Culture

Tintin, notre copain d’enfance

Bien que discrète et en édition limitée à 1000 exemplaires seulement, la récente publication d’un livre traitant – entre autre – de la "paternité" de Tintin, le héros de générations de millions d’enfants de "7 à 77 ans", met une nouvelle fois sur le tapis cette question très controversée qui fit couler beaucoup d’encre et alluma bien des passions.

En effet une rumeur persistante soutient que, lorsque Georges Rémi, alias Hergé, créa son personnage de Tintin en 1929, il lui donna la fougue et les traits les plus caractéristiques de Léon Degrelle, celui-là même qui deviendrait le jeune chef charismatique du mouvement fasciste belge REX, celui-là encore qui, après la grande débâcle des "démocraties" en mai 1940, s’engagerait au cours de l’été 1941 dans la grande croisade anti-bolchevique où, de simple soldat, il terminerait la guerre comme Standartenführer-SS (Général SS) à la tête de la légion des Waffen SS "Wallonie"…

Alors, Tintin, le plus grand ami des enfants dont les aventures ont été publiées en 45 langues à près de 200 millions d’exemplaires, serait-il en vérité un dangereux nazi ?

Tintin mon copain, c’est le titre de ce livre qui donne de nouveaux arguments à ce sujet ; arguments définitifs et à ne pas prendre à la légère, car son auteur est… Léon Degrelle en personne !

Lorsqu’il eut vingt ans, Georges Rémi se présenta aux bureaux du Vingtième Siècle, deuxième quotidien catholique de Belgique, afin d’y dénicher quelque petit boulot. L’abbé Norbert Wallez, directeur du journal, découvrant alors en ce jeune homme timide de grands talents de dessinateur – certes encore en gestation à l’époque ! -, lui confiera peu à peu la ligne graphique du journal.
En 1928, l’abbé Wallez décida de lancer un supplément "jeunesse" hebdomadaire au journal, qu’il fit naturellement illustrer par Hergé : le Petit Vingtième était né…
De son côté, Degrelle alors étudiant à l’université de Louvain, s’était déjà fait remarqué – entre autres - par de multiples écrits dont l’un d’eux Jeunes plumes et vieilles barbes fut remarqué par l’abbé Wallez.
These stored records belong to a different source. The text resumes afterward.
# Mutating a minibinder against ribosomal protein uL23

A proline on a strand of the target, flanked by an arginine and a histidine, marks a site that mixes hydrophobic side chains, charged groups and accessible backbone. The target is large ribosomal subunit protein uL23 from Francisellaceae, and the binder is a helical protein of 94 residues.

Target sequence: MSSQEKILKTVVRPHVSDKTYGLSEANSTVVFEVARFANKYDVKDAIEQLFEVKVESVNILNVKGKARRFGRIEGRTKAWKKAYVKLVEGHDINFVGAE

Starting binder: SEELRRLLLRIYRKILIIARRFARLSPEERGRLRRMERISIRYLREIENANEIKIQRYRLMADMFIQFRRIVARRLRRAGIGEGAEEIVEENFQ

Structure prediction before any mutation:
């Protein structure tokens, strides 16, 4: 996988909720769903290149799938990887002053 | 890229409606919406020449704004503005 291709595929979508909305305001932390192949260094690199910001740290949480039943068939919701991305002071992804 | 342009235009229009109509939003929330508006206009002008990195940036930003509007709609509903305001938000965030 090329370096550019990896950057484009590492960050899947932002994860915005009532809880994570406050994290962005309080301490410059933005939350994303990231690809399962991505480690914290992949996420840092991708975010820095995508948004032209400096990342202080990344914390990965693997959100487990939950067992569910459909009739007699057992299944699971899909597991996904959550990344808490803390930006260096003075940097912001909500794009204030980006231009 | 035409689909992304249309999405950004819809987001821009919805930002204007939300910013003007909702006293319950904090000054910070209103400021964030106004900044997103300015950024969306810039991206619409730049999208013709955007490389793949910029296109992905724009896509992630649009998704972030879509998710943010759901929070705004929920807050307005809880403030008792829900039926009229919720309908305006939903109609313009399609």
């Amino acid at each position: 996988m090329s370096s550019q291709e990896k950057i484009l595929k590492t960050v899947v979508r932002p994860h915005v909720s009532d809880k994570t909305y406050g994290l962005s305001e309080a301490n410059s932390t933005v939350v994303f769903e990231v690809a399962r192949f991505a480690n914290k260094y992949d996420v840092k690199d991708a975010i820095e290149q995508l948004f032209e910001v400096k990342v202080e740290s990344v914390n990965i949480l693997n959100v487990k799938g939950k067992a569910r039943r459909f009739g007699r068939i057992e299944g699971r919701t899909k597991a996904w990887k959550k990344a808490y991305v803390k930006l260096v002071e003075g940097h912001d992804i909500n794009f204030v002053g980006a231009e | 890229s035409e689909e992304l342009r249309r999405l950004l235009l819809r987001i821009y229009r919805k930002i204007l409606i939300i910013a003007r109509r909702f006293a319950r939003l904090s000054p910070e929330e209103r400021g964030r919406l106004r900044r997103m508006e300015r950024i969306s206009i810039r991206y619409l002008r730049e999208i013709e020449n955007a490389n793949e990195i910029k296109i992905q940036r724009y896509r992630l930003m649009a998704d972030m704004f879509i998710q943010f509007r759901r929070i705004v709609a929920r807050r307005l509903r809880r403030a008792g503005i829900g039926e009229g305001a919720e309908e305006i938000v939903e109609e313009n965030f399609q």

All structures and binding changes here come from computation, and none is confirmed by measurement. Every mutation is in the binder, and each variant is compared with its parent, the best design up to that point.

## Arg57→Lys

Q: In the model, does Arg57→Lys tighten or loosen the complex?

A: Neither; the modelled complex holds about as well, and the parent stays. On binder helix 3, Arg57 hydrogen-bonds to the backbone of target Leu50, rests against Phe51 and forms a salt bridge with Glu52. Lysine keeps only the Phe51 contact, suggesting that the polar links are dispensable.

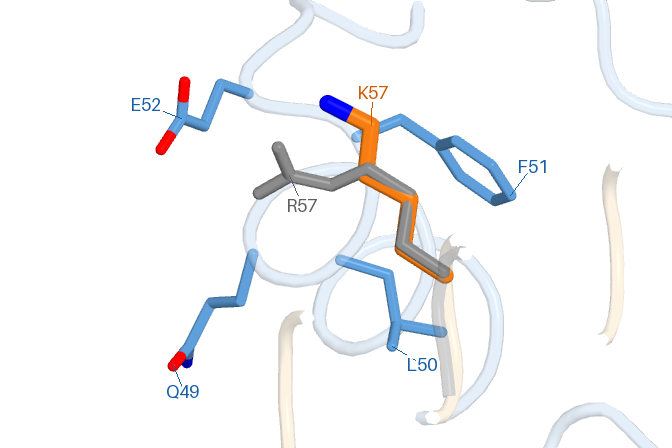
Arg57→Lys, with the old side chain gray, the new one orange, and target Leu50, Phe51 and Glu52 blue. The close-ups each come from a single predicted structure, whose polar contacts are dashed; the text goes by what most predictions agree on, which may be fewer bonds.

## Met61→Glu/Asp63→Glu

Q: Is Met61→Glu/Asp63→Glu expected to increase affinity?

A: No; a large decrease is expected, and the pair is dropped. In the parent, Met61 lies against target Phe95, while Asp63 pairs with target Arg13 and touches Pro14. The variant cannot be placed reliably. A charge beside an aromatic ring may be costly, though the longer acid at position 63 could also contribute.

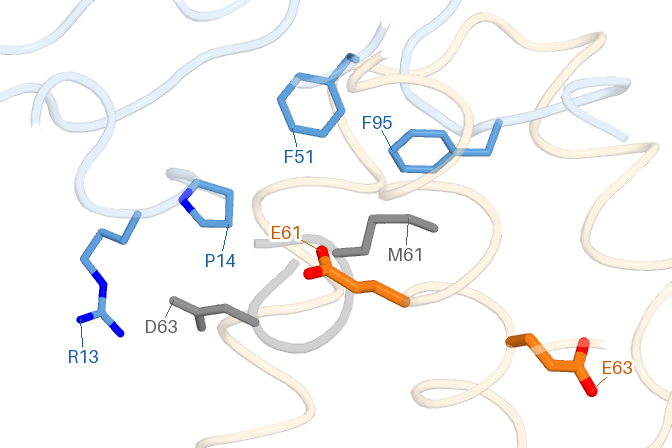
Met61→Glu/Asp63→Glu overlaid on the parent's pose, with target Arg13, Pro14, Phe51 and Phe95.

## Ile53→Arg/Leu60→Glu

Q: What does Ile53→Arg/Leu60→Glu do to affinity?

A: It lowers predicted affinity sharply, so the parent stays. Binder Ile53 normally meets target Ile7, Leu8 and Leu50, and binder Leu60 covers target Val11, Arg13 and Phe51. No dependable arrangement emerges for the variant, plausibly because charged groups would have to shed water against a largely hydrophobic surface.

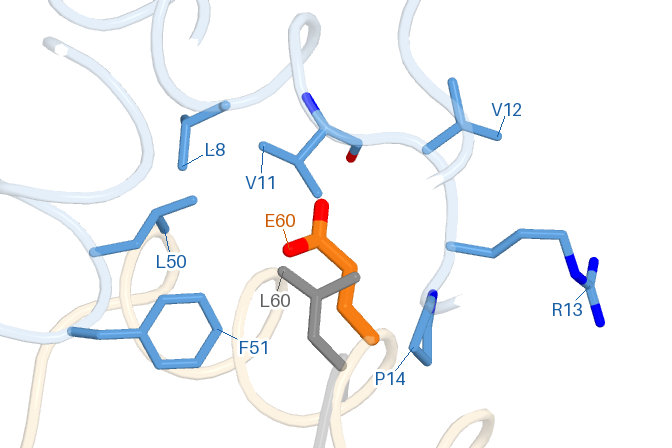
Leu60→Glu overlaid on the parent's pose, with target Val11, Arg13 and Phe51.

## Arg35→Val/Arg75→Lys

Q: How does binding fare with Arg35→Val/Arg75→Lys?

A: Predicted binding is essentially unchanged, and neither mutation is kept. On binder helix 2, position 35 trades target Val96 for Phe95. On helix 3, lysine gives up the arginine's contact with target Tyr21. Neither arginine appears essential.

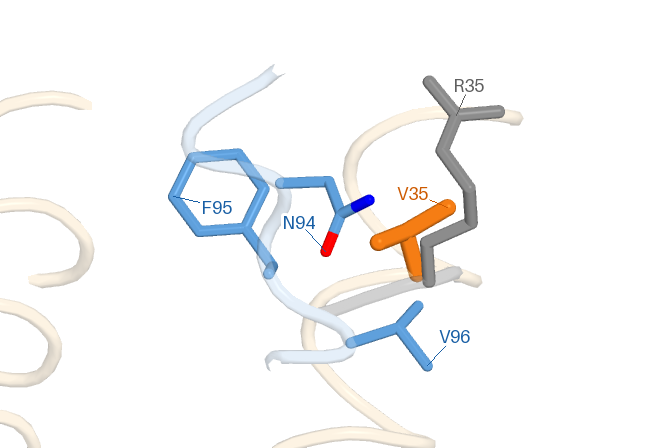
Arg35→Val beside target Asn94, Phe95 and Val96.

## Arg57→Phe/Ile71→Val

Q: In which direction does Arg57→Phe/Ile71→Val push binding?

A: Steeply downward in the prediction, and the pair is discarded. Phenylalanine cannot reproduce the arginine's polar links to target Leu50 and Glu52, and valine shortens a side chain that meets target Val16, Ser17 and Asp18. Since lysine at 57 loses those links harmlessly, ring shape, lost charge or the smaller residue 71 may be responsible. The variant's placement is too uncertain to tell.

Ce dernier invita alors Degrelle à passer le voir dans les bureaux du journal. Quelques minutes suffirent pour que l’un convainquit l’autre de devenir rédacteur libre du Vingtième Siècle.

A titre d’exemple, Degrelle publia dans les colonnes du journal une enquête illustrée sur les taudis (Les Taudis) qui eu une répercussion telle que le ministre belge du Travail en souligna l’importance lorsque le texte fut de nouveau publié sous forme de petit livre.
Hergé rencontra donc Léon Degrelle, son aîné d’un an, au sein du Vingtième Siècle où ils se lièrent immédiatement d’amitié, et de cette amitié naquit une collaboration entre les deux hommes ; c’est ainsi que la brochure qu’écrivit Degrelle sur l’Histoire de la guerre scolaire put être illustrée par Hergé lui-même.
Un jour, Degrelle, aventurier dans l’âme, vint exposer à l’abbé Wallez un projet de reportage sur les Christeros, ces valeureux guérilleros catholiques et anti-communistes mexicains. De son voyage au Mexique qu’il consigna dans un livre intitulé Mes aventures au Mexique, il ramena des journaux locaux dans lesquels paraissaient des bandes dessinées américaines. Ces comics intéressèrent Hergé à plus d’un titre, car c’est de là que sortit la ligne graphique des Tintin.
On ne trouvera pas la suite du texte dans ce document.